The billionaires are very much part of the furniture 12 months on from that story, which detailed the battle for control of Warrego Energy and the jostling that came with it.

Gina Rinehart, Chris Ellison, John Poynton and Kerry Stokes remain among the headline names with business interests in the region, where gas project development has progressed significantly during the past 12 months.

Chaired by Mr Poynton and cashed up after losing the battle for Warrego to Mrs Rinehart’s Hancock Prospecting early in 2023, Strike Energy has taken over joint-venture partner Talon Energy and brought its Walyering project to production.

Walyering is the first of four in Strike’s government-endorsed gas acceleration strategy, outlining its plan to bring multiple projects to production by the middle of the decade.

That includes the West Erregulla gas field previously held under its JV with Warrego, and now with Hancock.
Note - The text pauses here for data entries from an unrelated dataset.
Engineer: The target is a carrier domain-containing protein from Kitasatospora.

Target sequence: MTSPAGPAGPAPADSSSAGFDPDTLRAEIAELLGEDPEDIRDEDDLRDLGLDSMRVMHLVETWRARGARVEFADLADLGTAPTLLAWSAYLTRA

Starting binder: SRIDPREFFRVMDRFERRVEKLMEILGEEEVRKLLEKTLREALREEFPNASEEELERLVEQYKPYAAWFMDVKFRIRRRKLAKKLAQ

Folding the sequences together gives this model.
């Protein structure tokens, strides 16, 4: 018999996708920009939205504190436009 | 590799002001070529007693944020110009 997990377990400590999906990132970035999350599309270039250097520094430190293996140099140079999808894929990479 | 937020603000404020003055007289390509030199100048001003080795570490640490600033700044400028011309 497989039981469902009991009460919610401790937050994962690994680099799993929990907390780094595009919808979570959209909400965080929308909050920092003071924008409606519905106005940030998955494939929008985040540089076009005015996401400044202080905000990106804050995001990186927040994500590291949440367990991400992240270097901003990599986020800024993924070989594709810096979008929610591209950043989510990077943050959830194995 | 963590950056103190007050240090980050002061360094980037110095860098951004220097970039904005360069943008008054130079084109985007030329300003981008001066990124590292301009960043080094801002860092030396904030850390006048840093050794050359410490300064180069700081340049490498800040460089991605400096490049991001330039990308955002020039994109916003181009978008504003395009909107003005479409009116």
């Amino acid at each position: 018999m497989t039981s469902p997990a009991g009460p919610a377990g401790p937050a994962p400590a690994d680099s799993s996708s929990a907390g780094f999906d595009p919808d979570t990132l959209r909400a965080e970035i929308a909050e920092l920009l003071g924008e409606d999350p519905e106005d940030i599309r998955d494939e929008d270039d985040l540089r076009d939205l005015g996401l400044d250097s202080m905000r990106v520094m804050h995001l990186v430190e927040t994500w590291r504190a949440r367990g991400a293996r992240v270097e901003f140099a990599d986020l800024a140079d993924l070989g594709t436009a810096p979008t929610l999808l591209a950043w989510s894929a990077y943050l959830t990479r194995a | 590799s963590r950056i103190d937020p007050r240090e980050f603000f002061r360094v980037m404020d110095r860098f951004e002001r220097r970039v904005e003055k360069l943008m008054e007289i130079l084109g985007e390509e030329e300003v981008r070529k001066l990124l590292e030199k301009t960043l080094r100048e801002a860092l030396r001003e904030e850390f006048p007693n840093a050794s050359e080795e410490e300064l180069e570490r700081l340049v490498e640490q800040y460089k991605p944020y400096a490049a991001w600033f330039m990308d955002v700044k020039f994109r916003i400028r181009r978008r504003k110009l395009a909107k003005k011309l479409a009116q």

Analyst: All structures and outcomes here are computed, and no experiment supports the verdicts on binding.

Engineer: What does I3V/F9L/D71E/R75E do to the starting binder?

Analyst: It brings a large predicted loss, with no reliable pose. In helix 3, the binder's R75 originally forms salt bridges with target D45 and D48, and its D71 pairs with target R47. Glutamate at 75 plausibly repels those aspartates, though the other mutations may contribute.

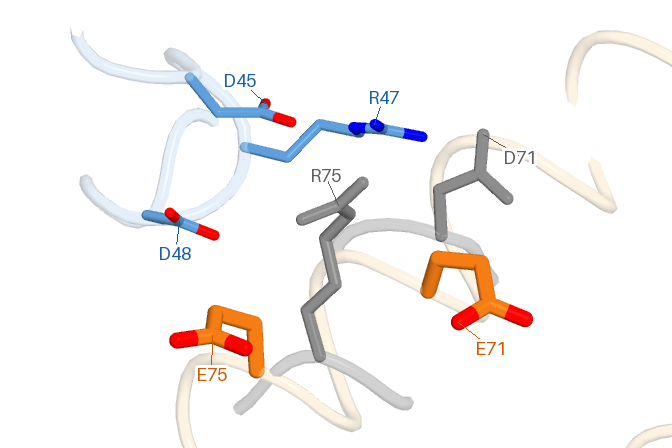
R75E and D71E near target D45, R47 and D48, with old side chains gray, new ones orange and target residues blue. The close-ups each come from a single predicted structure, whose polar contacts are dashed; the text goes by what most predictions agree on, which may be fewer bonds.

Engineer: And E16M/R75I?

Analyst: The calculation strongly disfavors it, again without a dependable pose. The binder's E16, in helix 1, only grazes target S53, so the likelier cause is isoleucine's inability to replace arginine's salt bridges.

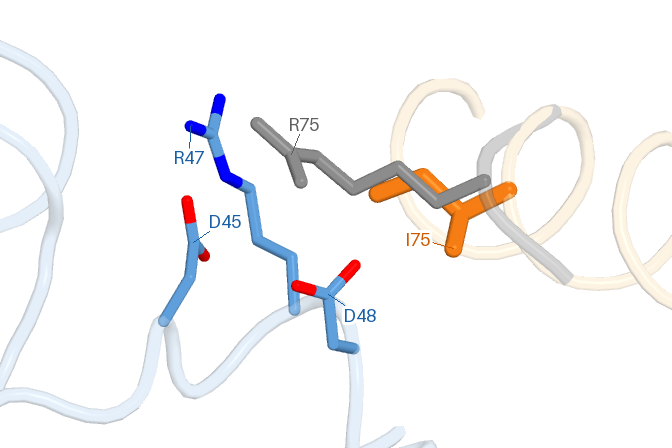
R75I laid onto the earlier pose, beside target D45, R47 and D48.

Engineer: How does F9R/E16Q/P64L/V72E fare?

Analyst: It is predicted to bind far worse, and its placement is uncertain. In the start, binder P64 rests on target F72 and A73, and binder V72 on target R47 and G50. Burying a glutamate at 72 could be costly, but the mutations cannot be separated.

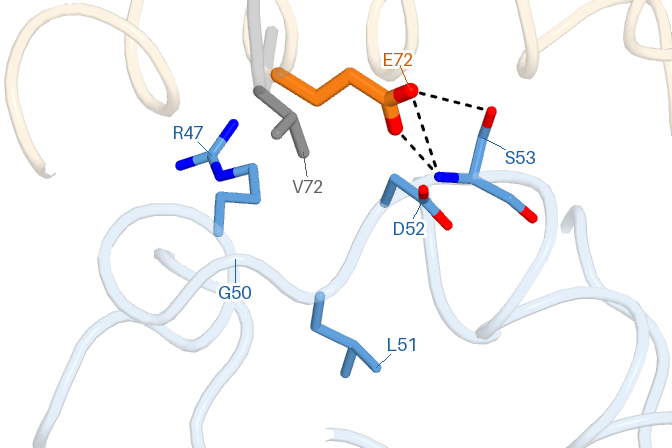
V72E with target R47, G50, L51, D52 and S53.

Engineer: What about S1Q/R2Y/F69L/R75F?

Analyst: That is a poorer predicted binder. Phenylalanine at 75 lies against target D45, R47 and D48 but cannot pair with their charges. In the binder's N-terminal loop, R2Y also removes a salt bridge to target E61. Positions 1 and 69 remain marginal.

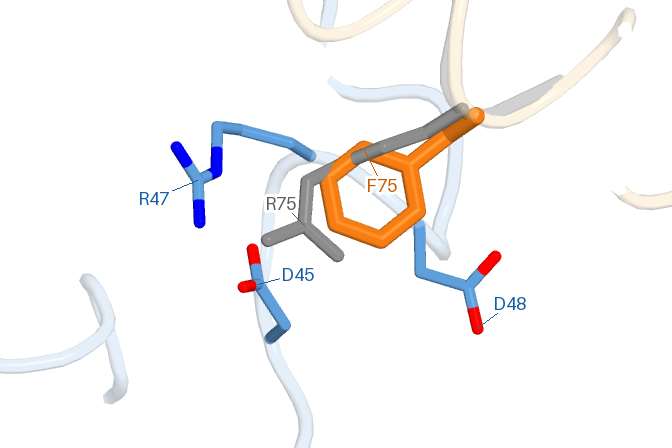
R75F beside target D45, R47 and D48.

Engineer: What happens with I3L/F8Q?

Mr Ellison’s Mineral Resources – which at this time last year was planning to break into the basin – has brought the Lockyer gas project, included with its 2023 acquisition of Norwest Energy, to the point of a final investment decision (FID).

At time of writing, MinRes was ready but yet to push the button.

Mr Ellison is a leading voice in a growing chorus pushing for change to the state’s domestic gas policy, which currently forbids Perth Basin projects from supplying export markets with liquefied natural gas.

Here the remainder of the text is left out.